Start of The input

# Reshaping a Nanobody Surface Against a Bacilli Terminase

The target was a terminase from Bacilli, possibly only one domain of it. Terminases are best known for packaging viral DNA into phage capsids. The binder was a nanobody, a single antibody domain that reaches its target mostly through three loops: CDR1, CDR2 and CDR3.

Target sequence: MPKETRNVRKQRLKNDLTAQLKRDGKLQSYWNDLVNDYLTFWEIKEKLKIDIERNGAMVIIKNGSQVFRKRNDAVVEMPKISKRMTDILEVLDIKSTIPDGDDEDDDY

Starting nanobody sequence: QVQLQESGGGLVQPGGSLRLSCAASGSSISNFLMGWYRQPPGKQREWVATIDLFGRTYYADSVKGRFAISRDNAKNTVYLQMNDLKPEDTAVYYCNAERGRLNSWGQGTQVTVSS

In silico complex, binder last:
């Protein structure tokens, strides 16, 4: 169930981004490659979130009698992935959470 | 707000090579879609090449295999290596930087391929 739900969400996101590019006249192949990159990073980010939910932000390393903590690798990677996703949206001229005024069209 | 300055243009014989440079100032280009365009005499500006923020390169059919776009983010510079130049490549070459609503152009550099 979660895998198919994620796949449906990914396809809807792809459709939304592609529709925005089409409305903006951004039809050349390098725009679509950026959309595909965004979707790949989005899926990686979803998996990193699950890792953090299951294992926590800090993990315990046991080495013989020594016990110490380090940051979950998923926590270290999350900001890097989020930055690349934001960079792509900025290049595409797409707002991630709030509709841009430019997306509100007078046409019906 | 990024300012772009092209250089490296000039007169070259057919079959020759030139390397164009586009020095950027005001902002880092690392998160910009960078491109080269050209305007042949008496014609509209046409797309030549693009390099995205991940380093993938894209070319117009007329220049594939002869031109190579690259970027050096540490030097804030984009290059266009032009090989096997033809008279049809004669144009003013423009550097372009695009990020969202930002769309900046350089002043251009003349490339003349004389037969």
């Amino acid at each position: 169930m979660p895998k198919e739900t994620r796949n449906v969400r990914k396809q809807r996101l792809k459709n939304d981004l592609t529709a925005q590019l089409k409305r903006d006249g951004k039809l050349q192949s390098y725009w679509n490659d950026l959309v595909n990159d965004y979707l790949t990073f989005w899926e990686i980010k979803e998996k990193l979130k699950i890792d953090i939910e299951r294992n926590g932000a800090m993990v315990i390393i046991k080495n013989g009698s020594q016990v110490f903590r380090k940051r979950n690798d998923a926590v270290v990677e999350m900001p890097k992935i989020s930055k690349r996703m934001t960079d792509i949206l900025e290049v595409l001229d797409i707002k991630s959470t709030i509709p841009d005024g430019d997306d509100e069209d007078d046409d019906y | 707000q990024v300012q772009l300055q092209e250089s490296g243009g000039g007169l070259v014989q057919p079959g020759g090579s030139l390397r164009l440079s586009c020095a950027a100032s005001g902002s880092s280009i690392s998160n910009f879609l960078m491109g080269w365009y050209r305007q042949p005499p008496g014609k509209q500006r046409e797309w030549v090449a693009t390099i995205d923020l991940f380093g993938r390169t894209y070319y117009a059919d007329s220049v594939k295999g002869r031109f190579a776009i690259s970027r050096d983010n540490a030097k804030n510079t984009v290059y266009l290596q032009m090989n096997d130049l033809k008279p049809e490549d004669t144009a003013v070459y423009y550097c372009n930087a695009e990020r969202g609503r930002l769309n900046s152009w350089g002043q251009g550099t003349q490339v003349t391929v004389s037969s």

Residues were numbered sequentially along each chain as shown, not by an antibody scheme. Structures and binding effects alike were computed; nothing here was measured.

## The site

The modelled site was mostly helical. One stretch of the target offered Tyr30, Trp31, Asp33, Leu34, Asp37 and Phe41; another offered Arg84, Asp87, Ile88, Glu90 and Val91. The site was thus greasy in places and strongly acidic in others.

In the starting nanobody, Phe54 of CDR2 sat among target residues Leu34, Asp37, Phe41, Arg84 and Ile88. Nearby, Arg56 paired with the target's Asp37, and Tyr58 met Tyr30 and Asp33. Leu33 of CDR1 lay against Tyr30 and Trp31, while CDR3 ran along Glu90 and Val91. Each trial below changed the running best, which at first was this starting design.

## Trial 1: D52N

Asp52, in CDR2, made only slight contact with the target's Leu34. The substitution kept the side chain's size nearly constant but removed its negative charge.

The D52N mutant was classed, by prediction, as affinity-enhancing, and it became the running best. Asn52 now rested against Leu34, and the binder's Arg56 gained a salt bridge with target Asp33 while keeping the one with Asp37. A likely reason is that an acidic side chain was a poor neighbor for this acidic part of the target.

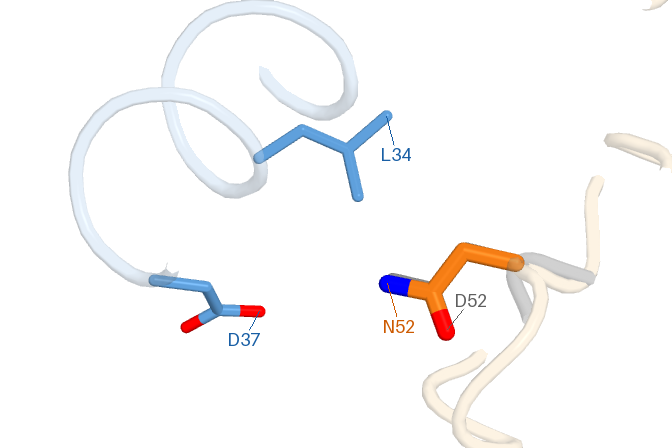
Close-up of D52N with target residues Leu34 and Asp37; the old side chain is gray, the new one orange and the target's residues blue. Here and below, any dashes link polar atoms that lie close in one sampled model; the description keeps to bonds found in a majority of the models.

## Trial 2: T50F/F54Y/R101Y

End of The input
Start of The input

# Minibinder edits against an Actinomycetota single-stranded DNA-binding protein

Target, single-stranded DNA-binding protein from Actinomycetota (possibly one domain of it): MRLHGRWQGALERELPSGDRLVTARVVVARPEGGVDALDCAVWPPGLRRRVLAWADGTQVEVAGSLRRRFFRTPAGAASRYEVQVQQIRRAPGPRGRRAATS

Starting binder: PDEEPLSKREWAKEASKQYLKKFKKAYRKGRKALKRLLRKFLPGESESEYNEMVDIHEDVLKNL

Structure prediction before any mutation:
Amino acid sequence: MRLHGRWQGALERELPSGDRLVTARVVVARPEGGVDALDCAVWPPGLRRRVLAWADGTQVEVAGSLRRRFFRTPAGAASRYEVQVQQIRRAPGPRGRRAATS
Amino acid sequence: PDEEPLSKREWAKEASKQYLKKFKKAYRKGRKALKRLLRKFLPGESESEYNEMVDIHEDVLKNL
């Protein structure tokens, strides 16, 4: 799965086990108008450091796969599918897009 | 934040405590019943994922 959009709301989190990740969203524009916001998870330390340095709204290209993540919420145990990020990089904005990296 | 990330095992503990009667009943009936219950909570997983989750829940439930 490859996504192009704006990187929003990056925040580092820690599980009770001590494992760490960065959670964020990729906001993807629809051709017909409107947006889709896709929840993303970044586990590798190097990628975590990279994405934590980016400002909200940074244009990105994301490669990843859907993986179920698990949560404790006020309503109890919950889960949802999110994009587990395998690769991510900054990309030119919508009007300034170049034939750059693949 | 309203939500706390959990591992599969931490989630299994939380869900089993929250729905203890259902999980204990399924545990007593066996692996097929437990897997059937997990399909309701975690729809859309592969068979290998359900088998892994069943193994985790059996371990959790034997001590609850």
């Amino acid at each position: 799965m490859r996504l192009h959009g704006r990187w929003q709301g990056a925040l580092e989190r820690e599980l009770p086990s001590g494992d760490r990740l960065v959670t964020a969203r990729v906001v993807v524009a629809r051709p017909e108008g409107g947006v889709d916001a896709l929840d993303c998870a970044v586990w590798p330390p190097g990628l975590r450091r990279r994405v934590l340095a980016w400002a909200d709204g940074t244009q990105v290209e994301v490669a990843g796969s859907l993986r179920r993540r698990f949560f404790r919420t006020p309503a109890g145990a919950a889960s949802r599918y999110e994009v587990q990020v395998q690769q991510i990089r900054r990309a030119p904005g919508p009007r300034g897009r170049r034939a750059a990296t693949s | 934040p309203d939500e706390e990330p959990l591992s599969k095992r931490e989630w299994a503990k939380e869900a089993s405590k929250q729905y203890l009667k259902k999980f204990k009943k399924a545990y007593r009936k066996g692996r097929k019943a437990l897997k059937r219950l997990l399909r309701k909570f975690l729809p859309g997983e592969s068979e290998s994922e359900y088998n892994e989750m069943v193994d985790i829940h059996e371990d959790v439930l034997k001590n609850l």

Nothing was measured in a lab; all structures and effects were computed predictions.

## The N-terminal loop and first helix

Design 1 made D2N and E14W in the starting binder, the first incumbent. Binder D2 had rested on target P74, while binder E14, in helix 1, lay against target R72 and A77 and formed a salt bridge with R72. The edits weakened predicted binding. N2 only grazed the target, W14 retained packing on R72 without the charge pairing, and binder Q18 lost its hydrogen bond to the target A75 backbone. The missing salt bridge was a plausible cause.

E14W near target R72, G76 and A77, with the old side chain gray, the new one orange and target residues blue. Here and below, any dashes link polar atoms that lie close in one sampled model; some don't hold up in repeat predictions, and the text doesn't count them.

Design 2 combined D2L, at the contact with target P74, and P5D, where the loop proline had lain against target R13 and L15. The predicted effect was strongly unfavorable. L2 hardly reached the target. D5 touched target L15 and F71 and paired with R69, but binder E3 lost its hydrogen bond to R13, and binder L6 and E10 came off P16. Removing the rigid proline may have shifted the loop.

End of The input

### Problem description
What you give back should be only the lines of the records above, starting at the line with "# Reshaping a" and ending at the line with "The target was", restated word for word.

### Task response
# Reshaping a Nanobody Surface Against a Bacilli Terminase

The target was a terminase from Bacilli, possibly only one domain of it. Terminases are best known for packaging viral DNA into phage capsids. The binder was a nanobody, a single antibody domain that reaches its target mostly through three loops: CDR1, CDR2 and CDR3.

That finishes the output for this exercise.